++++ Provided material ++++

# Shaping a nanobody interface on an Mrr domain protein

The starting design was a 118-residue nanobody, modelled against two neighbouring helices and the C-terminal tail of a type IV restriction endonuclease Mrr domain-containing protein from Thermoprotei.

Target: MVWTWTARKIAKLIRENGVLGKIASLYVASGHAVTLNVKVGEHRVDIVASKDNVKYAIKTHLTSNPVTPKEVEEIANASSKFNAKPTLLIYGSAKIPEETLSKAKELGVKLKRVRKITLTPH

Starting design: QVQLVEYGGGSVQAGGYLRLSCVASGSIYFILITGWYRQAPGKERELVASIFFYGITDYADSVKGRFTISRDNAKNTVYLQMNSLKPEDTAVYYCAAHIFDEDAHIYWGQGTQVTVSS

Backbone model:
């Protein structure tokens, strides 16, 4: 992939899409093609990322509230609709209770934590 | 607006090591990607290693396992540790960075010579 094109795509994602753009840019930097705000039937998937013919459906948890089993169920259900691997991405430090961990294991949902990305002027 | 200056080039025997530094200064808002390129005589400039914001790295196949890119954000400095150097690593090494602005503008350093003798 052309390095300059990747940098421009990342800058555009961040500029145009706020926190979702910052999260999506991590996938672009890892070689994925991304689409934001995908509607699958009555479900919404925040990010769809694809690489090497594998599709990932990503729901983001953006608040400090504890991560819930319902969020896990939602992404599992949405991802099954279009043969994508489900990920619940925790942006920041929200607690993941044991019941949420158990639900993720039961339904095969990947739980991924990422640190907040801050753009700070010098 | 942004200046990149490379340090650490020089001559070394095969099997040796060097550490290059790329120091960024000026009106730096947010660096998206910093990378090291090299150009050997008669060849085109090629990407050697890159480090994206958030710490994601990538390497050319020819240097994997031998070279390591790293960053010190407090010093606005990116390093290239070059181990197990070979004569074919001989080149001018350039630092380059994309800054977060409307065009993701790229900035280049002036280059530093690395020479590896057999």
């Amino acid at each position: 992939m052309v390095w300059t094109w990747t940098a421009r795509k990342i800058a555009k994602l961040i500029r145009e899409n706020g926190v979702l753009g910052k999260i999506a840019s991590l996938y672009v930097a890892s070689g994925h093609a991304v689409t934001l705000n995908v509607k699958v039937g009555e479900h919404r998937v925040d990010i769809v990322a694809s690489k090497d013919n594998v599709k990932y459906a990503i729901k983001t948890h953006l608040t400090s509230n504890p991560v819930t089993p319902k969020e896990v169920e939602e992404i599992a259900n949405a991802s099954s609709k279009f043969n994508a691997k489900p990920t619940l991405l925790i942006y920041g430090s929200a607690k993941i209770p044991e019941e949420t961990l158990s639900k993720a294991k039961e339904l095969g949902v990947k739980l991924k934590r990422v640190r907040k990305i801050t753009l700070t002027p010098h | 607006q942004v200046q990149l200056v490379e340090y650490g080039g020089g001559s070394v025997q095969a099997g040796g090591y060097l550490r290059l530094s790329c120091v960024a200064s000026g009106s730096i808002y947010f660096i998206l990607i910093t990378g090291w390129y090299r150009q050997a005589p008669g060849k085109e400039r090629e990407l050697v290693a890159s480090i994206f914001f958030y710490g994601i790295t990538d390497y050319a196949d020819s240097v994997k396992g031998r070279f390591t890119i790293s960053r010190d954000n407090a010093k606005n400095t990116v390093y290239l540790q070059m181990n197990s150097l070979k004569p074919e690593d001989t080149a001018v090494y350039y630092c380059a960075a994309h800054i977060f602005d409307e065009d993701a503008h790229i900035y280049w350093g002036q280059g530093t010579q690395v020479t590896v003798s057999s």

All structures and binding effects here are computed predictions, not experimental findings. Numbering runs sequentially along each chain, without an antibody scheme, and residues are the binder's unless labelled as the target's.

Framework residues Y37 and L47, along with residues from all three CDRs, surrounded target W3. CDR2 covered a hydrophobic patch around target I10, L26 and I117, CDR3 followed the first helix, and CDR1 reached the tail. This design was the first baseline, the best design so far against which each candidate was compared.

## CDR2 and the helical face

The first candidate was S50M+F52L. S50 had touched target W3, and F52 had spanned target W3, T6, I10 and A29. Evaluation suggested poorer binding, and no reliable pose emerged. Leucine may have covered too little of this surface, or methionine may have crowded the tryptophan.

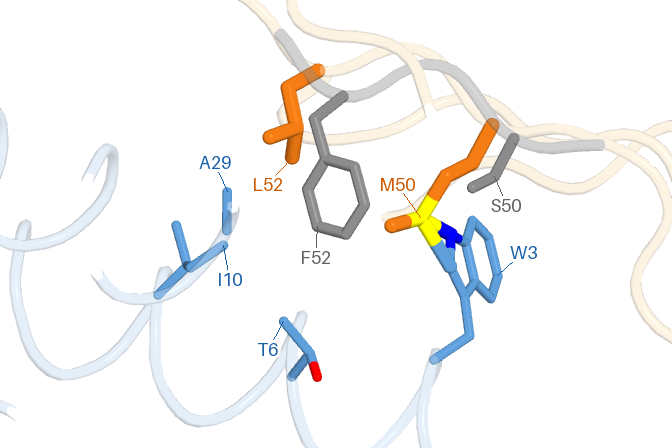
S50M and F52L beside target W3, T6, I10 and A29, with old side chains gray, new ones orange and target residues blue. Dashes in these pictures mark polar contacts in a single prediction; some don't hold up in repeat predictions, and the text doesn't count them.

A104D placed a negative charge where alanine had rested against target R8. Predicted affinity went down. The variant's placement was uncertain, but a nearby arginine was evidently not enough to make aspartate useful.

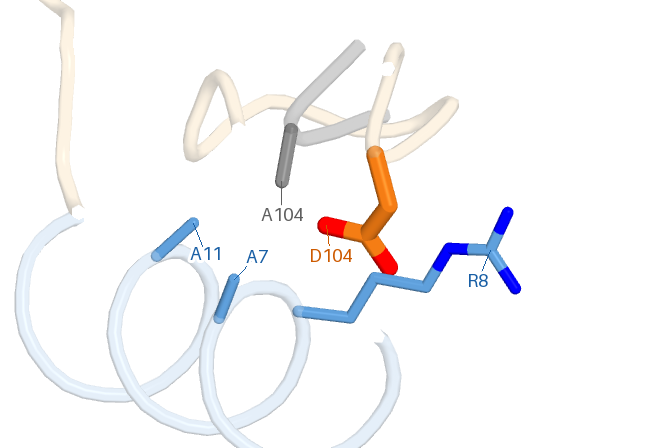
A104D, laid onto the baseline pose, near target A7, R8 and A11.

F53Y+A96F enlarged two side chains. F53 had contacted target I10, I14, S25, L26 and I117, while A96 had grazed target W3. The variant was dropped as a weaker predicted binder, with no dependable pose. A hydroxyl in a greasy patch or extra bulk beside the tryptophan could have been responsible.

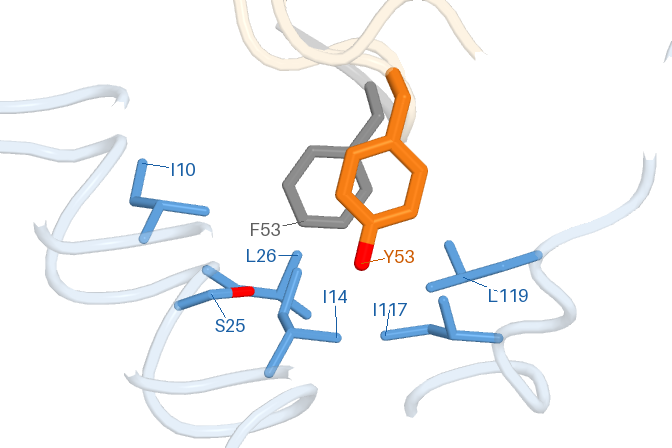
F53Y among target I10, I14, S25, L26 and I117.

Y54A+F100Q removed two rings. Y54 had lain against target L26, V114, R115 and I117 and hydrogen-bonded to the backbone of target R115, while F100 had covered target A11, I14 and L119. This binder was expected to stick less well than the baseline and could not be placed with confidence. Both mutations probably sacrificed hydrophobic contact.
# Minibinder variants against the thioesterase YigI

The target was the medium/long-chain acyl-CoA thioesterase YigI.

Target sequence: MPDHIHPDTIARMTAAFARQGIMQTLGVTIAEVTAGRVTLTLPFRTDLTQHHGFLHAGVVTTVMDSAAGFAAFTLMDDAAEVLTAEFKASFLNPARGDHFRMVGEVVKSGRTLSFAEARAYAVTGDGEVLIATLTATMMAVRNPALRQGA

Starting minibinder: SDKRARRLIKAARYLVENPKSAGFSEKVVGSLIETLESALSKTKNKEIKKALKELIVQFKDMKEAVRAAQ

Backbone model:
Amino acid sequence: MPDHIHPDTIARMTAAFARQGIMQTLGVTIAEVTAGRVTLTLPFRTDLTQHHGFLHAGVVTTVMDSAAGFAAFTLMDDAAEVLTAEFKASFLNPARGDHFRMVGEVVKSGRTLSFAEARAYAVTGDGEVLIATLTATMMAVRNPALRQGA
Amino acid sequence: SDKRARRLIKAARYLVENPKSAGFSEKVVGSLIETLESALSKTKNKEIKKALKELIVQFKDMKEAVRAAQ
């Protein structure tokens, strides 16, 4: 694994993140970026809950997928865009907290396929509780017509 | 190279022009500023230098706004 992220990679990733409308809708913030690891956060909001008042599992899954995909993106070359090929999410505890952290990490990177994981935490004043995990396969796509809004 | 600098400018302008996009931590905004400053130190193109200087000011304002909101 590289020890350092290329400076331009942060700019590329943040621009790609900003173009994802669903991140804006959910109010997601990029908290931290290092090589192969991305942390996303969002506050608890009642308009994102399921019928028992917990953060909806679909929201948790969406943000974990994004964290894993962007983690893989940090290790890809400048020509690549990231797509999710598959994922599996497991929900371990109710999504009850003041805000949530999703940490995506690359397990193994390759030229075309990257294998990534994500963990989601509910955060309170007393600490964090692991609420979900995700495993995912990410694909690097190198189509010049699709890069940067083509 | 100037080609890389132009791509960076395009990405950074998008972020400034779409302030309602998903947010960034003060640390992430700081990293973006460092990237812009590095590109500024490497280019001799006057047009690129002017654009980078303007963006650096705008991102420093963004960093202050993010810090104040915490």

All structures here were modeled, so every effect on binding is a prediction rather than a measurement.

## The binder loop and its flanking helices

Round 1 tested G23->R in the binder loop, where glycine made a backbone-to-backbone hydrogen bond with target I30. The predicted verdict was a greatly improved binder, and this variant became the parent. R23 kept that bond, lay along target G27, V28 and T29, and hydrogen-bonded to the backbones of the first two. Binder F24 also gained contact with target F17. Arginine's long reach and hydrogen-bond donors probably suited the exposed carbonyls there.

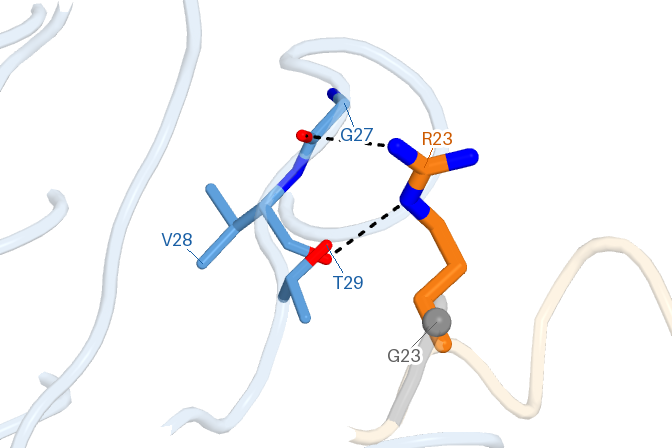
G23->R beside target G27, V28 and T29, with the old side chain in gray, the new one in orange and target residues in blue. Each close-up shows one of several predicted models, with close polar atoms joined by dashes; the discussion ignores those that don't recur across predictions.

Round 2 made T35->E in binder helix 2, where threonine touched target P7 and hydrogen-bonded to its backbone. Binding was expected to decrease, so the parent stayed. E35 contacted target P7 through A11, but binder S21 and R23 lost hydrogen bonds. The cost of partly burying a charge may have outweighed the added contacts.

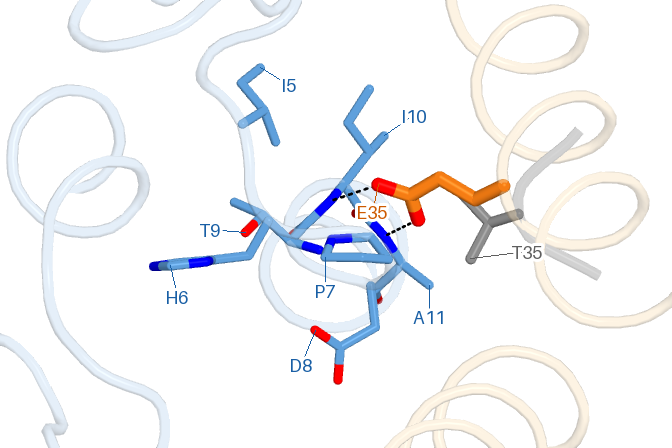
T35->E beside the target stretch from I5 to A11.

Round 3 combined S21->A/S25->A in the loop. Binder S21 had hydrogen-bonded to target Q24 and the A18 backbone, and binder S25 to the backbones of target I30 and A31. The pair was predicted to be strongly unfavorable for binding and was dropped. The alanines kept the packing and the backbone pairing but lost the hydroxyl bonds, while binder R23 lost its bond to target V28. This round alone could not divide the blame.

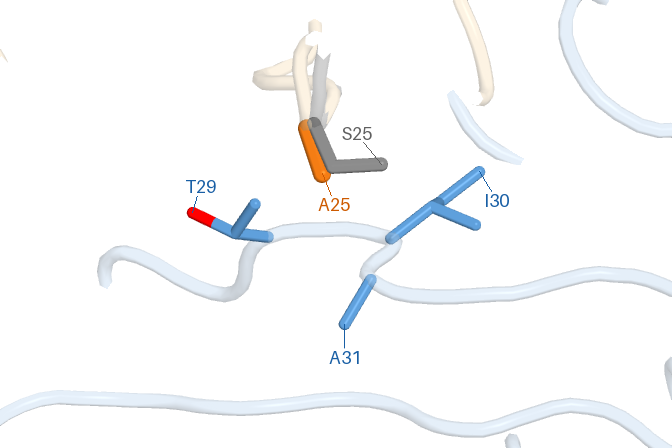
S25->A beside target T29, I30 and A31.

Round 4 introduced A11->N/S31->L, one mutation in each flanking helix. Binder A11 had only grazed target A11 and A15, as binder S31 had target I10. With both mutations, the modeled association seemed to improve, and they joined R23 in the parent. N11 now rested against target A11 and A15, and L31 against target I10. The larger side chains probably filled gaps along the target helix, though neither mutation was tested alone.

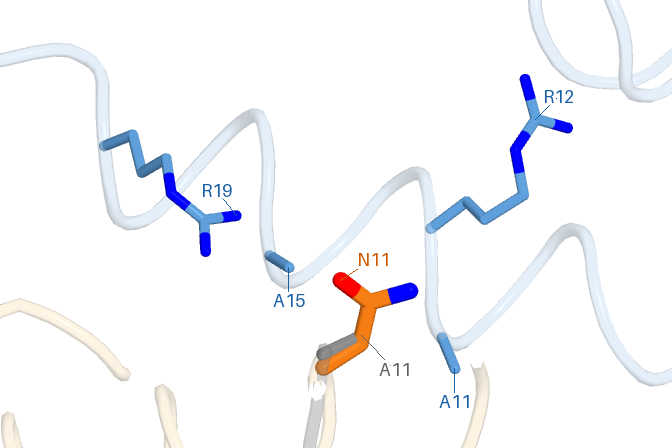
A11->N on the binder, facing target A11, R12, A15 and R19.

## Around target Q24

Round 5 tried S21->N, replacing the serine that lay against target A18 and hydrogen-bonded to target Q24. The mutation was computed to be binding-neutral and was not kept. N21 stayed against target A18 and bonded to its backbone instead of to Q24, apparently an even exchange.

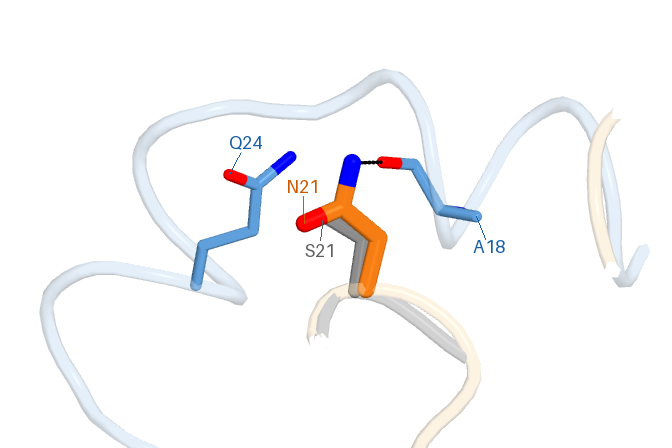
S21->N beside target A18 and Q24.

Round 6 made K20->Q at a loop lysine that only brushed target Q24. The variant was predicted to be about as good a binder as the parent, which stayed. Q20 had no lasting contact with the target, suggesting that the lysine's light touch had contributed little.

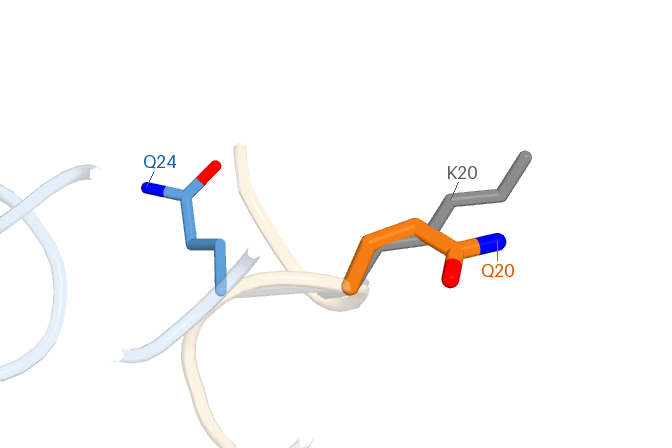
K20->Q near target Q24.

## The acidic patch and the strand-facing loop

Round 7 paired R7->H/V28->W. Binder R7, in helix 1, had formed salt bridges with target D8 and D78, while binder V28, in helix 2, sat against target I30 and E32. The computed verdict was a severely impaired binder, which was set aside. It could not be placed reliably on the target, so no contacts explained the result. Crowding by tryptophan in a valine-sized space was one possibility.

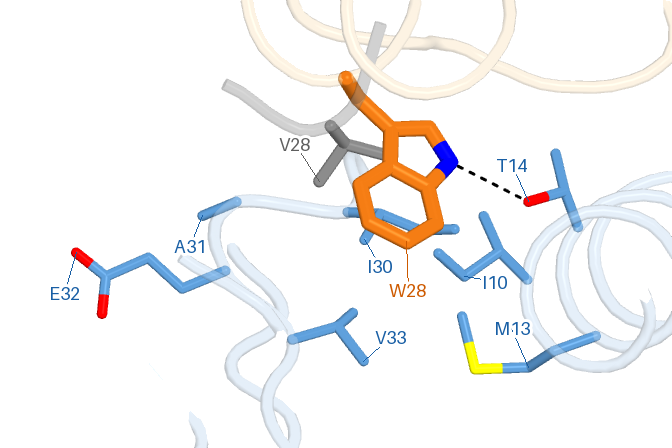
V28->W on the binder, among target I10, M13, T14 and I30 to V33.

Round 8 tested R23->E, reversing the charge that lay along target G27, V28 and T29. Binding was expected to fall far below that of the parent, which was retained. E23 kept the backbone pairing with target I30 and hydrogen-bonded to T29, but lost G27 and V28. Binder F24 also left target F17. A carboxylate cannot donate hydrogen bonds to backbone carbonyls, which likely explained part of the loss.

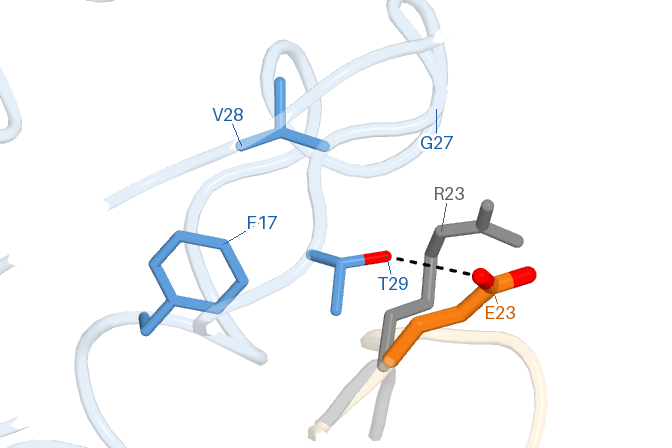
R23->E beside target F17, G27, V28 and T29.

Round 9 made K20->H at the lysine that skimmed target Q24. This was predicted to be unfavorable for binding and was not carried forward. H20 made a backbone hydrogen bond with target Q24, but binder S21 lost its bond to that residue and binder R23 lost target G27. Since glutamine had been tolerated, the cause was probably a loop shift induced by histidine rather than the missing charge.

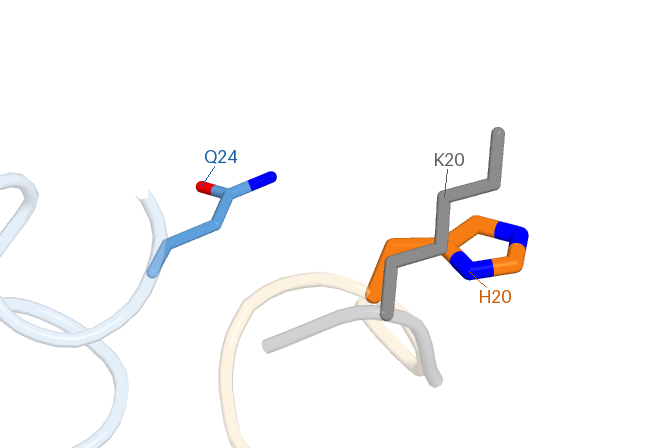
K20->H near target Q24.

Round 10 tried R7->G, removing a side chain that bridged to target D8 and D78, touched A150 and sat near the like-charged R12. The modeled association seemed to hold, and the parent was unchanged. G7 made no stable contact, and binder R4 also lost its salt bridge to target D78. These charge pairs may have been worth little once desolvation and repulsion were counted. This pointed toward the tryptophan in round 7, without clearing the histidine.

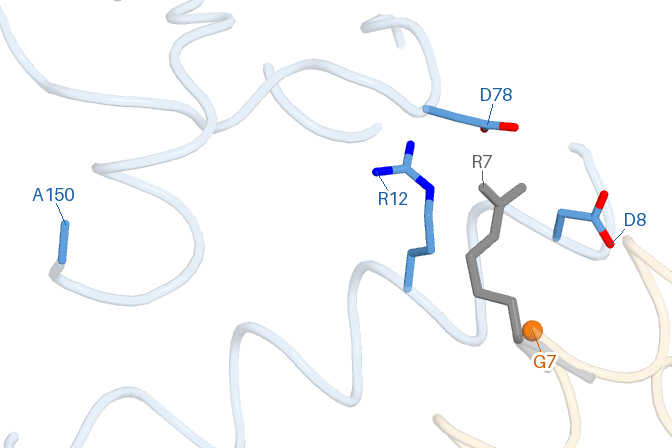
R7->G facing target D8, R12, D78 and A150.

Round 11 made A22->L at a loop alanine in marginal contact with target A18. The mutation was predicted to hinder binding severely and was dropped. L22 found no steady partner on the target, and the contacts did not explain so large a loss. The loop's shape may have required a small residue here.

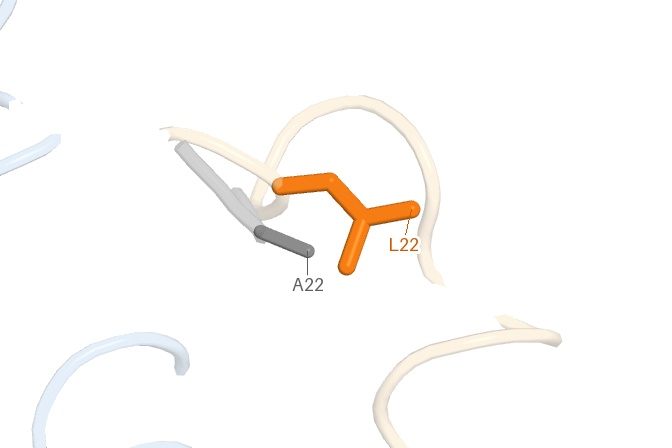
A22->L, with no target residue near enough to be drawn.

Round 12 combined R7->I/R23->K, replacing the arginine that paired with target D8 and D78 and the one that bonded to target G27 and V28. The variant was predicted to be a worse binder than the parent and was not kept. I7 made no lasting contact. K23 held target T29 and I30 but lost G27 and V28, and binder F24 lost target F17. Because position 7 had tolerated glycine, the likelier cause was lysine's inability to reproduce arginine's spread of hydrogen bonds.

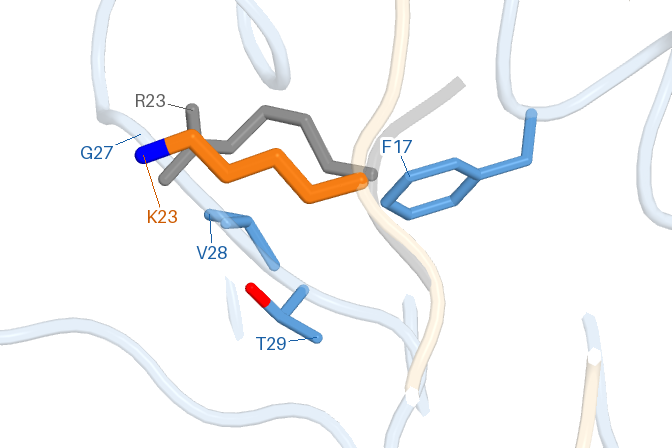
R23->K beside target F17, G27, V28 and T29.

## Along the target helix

++++

_Brief_
Lines from the one holding "R7->G facing target D8, R12, D78 and A150." to the end of the data, both ends included, are to be given again exactly; no pictures belong in the copy.

_Response_
R7->G facing target D8, R12, D78 and A150.

Round 11 made A22->L at a loop alanine in marginal contact with target A18. The mutation was predicted to hinder binding severely and was dropped. L22 found no steady partner on the target, and the contacts did not explain so large a loss. The loop's shape may have required a small residue here.

A22->L, with no target residue near enough to be drawn.

Round 12 combined R7->I/R23->K, replacing the arginine that paired with target D8 and D78 and the one that bonded to target G27 and V28. The variant was predicted to be a worse binder than the parent and was not kept. I7 made no lasting contact. K23 held target T29 and I30 but lost G27 and V28, and binder F24 lost target F17. Because position 7 had tolerated glycine, the likelier cause was lysine's inability to reproduce arginine's spread of hydrogen bonds.

R23->K beside target F17, G27, V28 and T29.

## Along the target helix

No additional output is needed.